I've always heard making your own stock is awesome. Well, okay, no. I've heard that
having homemade stock is awesome but the act of making the stuff is always glossed over. "Add chicken bones and stuff to pot," they'd say, "wait." Later, in a totally different part of the magazine I'd run across the word "enjoy" in small type and get a vague whiff of cooking chicken but nothing really exclamatory was ever associated with the process.
Having the stock, that's the exciting bit. So it seems natural that I'd always thought
yes, that is something I want, but never
that is something I want to do. Saving chicken bones was my pathetic effort to overcome the debilitating winter lethargy and force myself to make this thing I'd be glad to have once I'd made it, but just keeping bones in the freezer was never going to work.
This is one of the truths of existence, and probably not just mine: I will go to any length, overcome any hurdle, push through any struggle, to do something I'm enthusiastic about. For something I can't muster some enthusiasm for, a thousand tiny vampires couldn't drag me from the couch. So I could have frozen all the chicken bones in town and I would never have made a stock if I hadn't run across
this post at The Amateur Gourmet last Saturday. Which led me to
this post by Michael Ruhlman which led me all over the place to various blog posts that I can no longer find but they all essentially say one thing, and say it demonstratively and with the enthusiasm I'd been unable to generate myself: just make some damn stock, man.
By the time I'd been adequately convinced on Saturday I didn't have four or five hours to spend, so I started Sunday morning (after I whipped up some whole wheat waffles with
Scharffen Berger Nibby pieces for breakfast, natch) which, of course, stretched into Sunday afternoon before the stock had actually cooled enough to package.

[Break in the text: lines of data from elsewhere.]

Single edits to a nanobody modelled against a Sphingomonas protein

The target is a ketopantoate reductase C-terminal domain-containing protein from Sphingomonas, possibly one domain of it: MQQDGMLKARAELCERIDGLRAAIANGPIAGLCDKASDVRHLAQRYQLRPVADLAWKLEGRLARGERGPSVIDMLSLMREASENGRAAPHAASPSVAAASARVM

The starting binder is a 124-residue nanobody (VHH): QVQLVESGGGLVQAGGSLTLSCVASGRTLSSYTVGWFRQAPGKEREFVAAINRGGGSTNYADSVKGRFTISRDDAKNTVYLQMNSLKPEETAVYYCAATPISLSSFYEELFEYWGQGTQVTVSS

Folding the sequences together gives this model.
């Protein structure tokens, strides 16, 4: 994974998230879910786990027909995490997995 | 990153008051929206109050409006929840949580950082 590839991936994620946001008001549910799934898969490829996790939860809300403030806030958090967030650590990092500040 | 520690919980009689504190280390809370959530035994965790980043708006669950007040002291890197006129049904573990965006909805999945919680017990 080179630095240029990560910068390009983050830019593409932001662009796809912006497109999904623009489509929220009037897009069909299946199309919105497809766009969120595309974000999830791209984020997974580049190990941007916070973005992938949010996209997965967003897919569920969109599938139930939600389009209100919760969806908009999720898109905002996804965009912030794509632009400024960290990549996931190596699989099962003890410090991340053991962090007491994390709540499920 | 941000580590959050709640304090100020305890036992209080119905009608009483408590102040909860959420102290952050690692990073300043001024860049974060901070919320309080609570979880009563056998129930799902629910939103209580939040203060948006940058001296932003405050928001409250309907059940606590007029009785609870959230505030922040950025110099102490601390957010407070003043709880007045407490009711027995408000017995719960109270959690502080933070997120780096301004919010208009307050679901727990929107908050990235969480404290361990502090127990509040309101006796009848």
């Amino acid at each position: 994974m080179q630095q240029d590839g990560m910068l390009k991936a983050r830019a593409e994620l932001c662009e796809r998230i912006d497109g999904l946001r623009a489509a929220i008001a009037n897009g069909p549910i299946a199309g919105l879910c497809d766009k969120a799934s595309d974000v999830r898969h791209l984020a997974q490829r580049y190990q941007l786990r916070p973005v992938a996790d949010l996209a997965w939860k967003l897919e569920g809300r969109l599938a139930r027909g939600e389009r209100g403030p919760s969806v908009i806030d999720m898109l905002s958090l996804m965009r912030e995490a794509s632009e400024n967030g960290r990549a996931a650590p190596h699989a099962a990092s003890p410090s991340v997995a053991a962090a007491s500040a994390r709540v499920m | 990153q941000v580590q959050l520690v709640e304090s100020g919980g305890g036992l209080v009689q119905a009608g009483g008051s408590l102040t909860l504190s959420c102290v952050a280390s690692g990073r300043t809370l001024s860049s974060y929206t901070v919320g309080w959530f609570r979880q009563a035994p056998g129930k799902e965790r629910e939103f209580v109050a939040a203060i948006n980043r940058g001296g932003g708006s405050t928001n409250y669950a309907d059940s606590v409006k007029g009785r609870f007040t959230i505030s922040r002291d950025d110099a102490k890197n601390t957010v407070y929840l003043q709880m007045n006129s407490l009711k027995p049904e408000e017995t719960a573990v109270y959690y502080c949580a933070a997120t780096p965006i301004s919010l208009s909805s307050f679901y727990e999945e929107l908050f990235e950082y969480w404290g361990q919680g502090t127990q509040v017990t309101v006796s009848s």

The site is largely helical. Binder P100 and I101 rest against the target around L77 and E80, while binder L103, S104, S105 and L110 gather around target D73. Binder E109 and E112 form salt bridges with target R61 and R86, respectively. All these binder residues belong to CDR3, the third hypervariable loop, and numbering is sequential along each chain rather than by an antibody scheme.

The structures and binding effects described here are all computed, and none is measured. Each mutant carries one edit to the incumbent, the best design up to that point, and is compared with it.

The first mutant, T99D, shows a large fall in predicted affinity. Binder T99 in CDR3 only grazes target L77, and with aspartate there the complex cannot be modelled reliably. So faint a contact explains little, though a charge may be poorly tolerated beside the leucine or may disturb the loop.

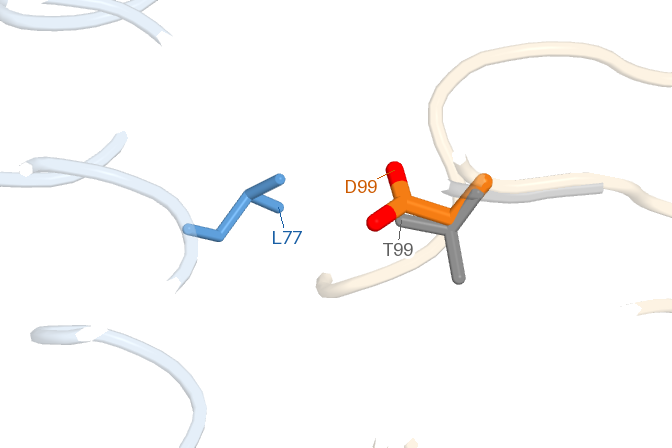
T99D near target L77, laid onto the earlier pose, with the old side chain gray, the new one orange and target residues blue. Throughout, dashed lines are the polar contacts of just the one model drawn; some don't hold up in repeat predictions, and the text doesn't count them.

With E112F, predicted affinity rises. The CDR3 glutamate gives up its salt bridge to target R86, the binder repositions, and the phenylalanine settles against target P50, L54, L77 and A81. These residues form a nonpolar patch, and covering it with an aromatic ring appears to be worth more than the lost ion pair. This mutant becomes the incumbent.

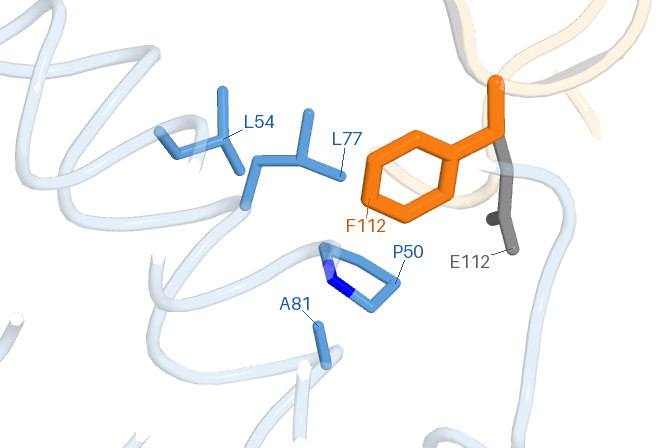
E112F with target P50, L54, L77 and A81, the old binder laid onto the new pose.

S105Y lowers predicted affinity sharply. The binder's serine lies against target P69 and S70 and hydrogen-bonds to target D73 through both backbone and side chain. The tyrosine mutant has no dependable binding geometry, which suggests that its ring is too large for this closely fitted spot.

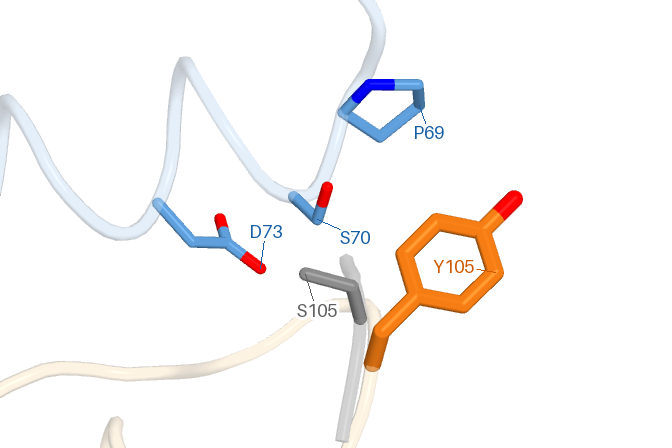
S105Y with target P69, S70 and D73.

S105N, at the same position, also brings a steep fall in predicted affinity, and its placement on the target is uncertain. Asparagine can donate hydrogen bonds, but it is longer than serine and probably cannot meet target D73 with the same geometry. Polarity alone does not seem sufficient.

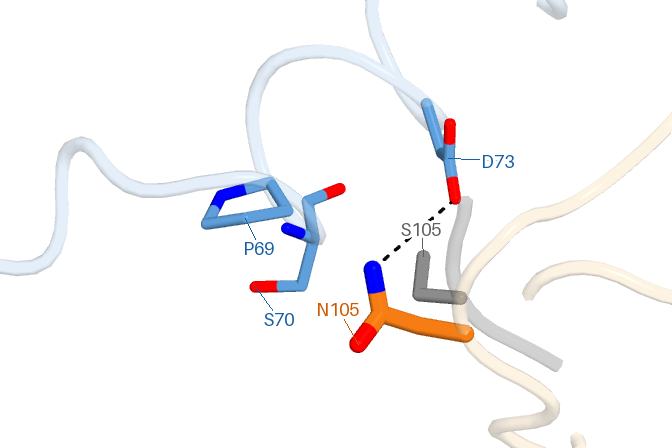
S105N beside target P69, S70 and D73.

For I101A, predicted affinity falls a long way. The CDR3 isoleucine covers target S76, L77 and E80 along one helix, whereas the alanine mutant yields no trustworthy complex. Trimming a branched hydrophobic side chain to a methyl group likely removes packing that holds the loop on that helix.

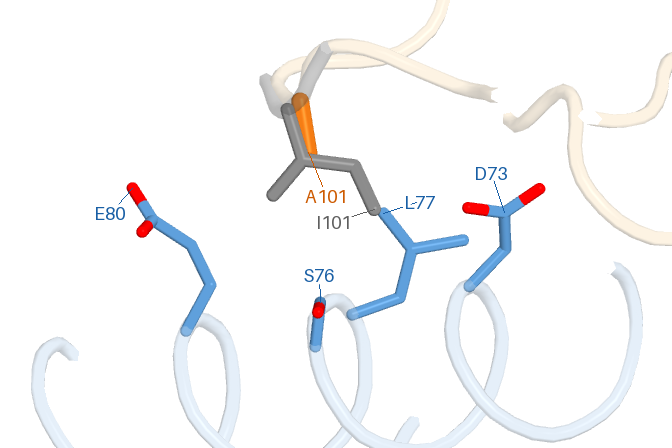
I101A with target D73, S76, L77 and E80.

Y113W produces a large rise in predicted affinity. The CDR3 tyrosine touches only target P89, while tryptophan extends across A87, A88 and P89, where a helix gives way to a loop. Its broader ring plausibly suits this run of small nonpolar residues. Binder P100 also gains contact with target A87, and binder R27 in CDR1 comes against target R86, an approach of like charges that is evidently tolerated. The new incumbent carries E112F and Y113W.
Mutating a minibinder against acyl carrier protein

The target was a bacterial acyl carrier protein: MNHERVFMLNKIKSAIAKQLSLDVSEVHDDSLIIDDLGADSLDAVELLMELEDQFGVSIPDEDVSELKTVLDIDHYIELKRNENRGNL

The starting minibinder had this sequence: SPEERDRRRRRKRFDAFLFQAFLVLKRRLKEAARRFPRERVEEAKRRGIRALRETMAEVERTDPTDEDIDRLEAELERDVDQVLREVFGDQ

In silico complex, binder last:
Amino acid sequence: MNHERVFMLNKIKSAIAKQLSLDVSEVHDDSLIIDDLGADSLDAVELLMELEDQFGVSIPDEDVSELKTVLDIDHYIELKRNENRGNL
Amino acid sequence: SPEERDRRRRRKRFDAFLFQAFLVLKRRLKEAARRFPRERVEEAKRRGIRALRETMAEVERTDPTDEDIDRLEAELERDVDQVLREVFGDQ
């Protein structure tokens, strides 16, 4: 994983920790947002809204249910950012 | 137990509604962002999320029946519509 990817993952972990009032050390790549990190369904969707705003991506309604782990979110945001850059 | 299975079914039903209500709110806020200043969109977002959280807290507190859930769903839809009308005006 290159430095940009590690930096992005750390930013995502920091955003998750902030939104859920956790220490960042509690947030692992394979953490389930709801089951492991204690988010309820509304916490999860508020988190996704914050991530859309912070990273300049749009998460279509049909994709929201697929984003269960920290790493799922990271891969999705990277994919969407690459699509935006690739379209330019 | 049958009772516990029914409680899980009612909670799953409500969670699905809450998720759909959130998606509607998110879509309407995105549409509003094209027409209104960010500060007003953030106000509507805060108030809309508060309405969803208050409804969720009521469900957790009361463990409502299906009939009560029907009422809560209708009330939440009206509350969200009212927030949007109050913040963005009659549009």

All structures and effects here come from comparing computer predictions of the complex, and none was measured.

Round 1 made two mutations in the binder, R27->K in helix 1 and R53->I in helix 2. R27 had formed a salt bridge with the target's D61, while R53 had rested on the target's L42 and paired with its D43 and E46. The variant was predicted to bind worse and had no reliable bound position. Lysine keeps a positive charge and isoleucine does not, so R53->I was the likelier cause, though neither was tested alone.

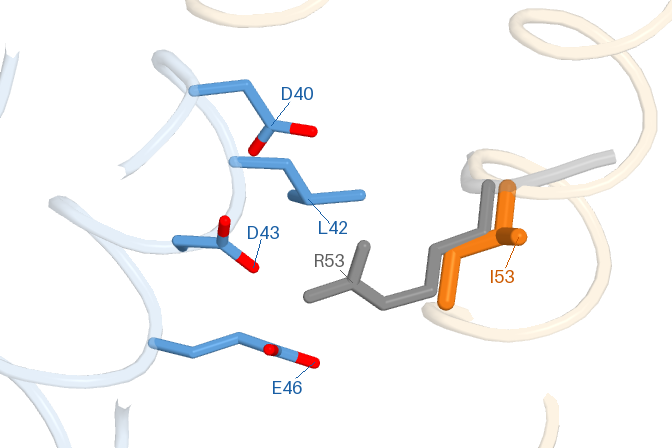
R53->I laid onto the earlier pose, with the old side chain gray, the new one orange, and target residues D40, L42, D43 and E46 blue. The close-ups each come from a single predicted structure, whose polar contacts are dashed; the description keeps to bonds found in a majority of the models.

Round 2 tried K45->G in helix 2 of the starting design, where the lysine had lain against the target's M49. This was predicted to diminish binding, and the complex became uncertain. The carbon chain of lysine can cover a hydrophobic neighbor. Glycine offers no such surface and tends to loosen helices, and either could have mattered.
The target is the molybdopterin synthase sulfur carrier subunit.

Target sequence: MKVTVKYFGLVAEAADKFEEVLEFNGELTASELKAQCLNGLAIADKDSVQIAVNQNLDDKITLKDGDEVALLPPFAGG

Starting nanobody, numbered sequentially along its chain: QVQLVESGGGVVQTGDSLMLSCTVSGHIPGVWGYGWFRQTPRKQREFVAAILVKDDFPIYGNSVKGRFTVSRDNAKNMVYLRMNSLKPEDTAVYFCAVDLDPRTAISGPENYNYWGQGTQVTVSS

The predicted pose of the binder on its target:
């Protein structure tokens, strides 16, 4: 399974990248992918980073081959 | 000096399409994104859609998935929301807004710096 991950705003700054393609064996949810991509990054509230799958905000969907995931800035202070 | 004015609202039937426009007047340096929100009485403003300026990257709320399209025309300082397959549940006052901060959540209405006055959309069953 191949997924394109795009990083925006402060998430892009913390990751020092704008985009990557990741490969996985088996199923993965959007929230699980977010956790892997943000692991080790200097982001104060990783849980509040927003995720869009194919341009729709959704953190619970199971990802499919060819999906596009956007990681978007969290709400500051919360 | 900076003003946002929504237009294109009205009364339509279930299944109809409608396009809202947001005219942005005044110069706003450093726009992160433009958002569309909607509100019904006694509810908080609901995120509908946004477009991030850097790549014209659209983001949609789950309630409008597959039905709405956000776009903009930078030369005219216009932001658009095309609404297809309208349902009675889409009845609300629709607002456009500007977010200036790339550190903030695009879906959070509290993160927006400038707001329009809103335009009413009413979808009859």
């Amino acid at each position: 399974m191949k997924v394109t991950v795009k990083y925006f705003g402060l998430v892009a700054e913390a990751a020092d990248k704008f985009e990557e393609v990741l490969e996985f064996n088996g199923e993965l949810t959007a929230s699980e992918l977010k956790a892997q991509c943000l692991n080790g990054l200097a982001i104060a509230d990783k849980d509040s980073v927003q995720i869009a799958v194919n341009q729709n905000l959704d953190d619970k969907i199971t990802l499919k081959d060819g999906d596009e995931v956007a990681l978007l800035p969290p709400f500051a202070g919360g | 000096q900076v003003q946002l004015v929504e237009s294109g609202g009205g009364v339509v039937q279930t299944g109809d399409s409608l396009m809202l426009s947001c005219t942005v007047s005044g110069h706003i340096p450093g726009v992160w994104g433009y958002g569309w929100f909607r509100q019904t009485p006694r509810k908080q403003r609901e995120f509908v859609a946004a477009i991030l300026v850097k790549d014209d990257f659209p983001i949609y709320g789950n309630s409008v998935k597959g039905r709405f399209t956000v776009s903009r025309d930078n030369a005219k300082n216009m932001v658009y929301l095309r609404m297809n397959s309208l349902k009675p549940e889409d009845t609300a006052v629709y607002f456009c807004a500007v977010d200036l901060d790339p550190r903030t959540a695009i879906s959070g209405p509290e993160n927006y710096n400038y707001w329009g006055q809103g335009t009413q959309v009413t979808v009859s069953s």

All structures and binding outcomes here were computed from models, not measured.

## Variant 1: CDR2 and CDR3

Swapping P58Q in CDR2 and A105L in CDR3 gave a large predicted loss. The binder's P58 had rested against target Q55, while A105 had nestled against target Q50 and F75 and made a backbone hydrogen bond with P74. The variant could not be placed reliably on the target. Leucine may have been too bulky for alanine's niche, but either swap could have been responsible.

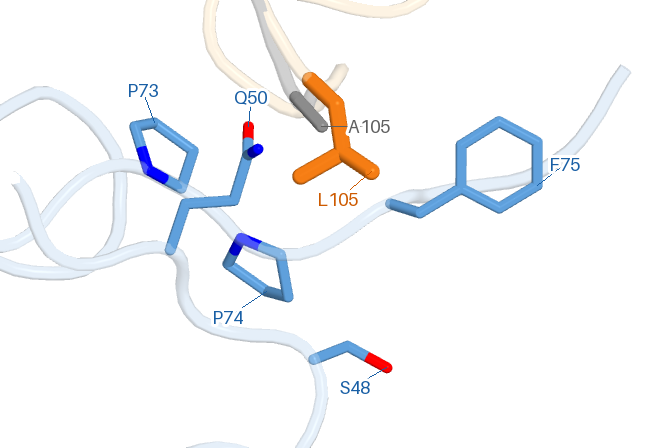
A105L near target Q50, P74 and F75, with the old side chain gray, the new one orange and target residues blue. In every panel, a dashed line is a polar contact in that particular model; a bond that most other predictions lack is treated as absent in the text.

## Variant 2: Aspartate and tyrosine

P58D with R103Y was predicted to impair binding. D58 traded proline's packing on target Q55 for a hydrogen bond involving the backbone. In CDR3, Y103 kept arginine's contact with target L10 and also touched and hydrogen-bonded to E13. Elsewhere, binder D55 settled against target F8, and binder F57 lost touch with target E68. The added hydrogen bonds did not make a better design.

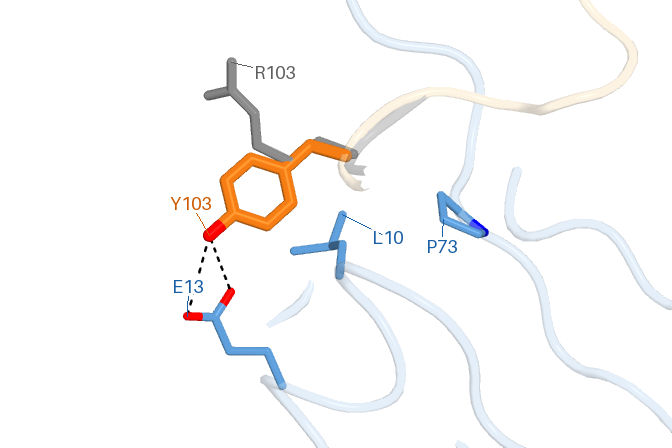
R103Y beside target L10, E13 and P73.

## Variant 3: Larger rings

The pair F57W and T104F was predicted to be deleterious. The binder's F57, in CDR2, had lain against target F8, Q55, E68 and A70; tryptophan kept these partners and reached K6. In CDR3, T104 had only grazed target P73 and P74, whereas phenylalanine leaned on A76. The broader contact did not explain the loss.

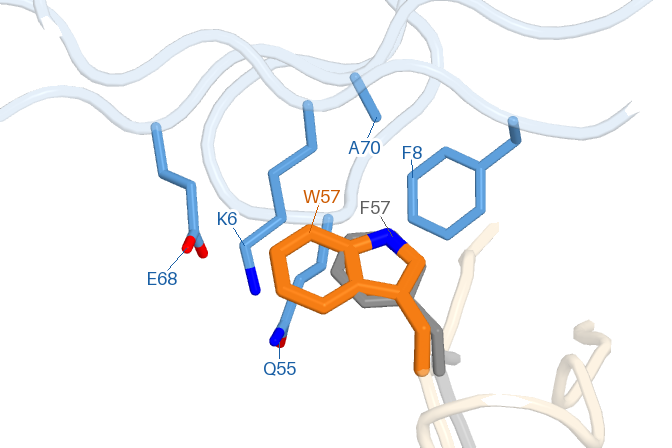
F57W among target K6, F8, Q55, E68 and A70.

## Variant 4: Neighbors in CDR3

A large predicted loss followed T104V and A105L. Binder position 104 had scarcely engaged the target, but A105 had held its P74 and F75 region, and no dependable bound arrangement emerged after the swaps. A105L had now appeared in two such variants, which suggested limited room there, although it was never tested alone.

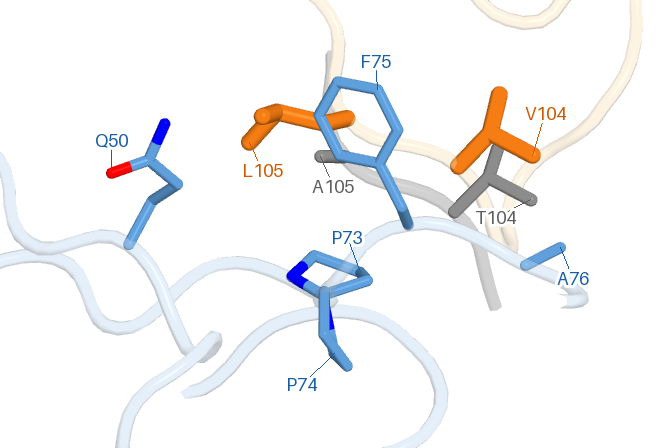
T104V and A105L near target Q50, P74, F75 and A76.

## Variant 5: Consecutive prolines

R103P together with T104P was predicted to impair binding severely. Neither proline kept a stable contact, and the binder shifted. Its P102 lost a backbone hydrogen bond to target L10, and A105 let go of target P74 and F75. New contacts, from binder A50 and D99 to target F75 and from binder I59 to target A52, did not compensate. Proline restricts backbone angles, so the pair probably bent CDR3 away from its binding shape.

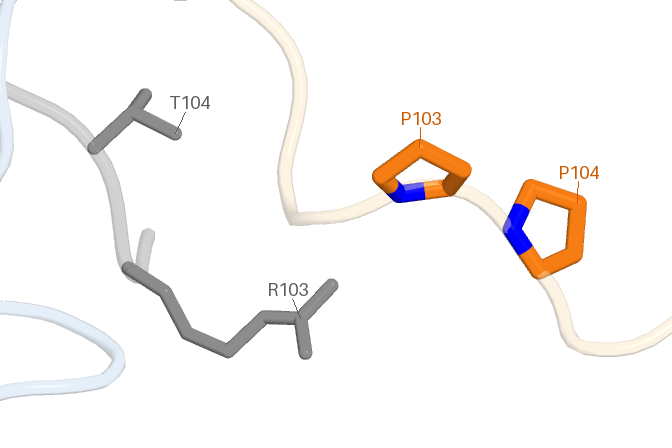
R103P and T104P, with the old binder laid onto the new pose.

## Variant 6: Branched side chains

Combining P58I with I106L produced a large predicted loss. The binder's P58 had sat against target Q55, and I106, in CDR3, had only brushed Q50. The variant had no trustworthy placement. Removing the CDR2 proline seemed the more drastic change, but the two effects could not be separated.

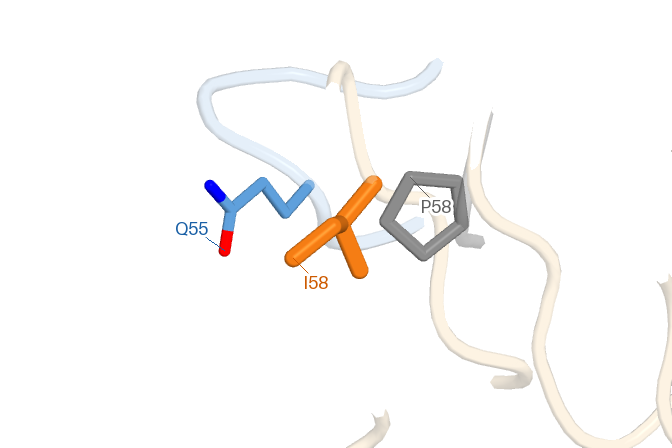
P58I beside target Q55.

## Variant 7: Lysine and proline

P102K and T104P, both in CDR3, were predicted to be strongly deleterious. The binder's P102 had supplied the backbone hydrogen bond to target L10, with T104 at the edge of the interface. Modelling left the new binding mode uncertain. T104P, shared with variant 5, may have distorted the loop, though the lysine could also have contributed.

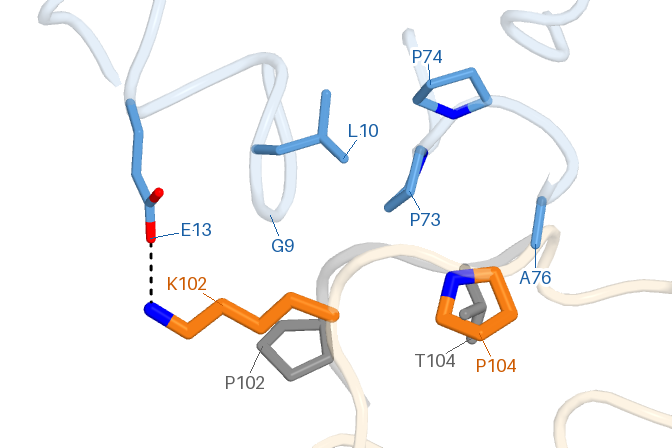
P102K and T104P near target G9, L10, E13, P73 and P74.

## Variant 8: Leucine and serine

Mere minutes before people arrived for our little Super Bowl party I was skimming fat globules and fumbling to seal plastic lids. Now let me condense for you the best thing about this experience: for probably ten hours, our entire house smelled like everything the world has ever loved about chicken soup. Our building was velvety with chickeny goodness and I was the mad engineer at its burbling heart, laughing so hard my uvula jumped and danced like a cartoon cat from the 40s. I take a lot of pleasure in creating this level of culinary agony for people climbing our stairs. It's something like a hobby of mine to make people I don't know hungry. Is it too much information to say that I feel gratified when other people feel empty? Maybe.
Now here comes the really heartbreaking part. The stock tastes... okay. It's all right. It's chickeny, it's not water, but I don't see a wide difference between this and canned stock. I think the problem is that I should have reduced it more: intensified the flavor with heat and a little more salt. But I was frankly terrified of boiling it (apparently this is
the way to get cloudy impure stock) and might have undercooked it instead. I mean, it works. I think it will probably be really good when I actually use it to cook something but for now it's just kind of taking up space in a bunch of these little Rubbermaid containers we picked up at the dollar store.
So until it validates my belief in this being a worthwhile pursuit and reason enough to take up valuable freezer space, at least it looks pretty. That's something.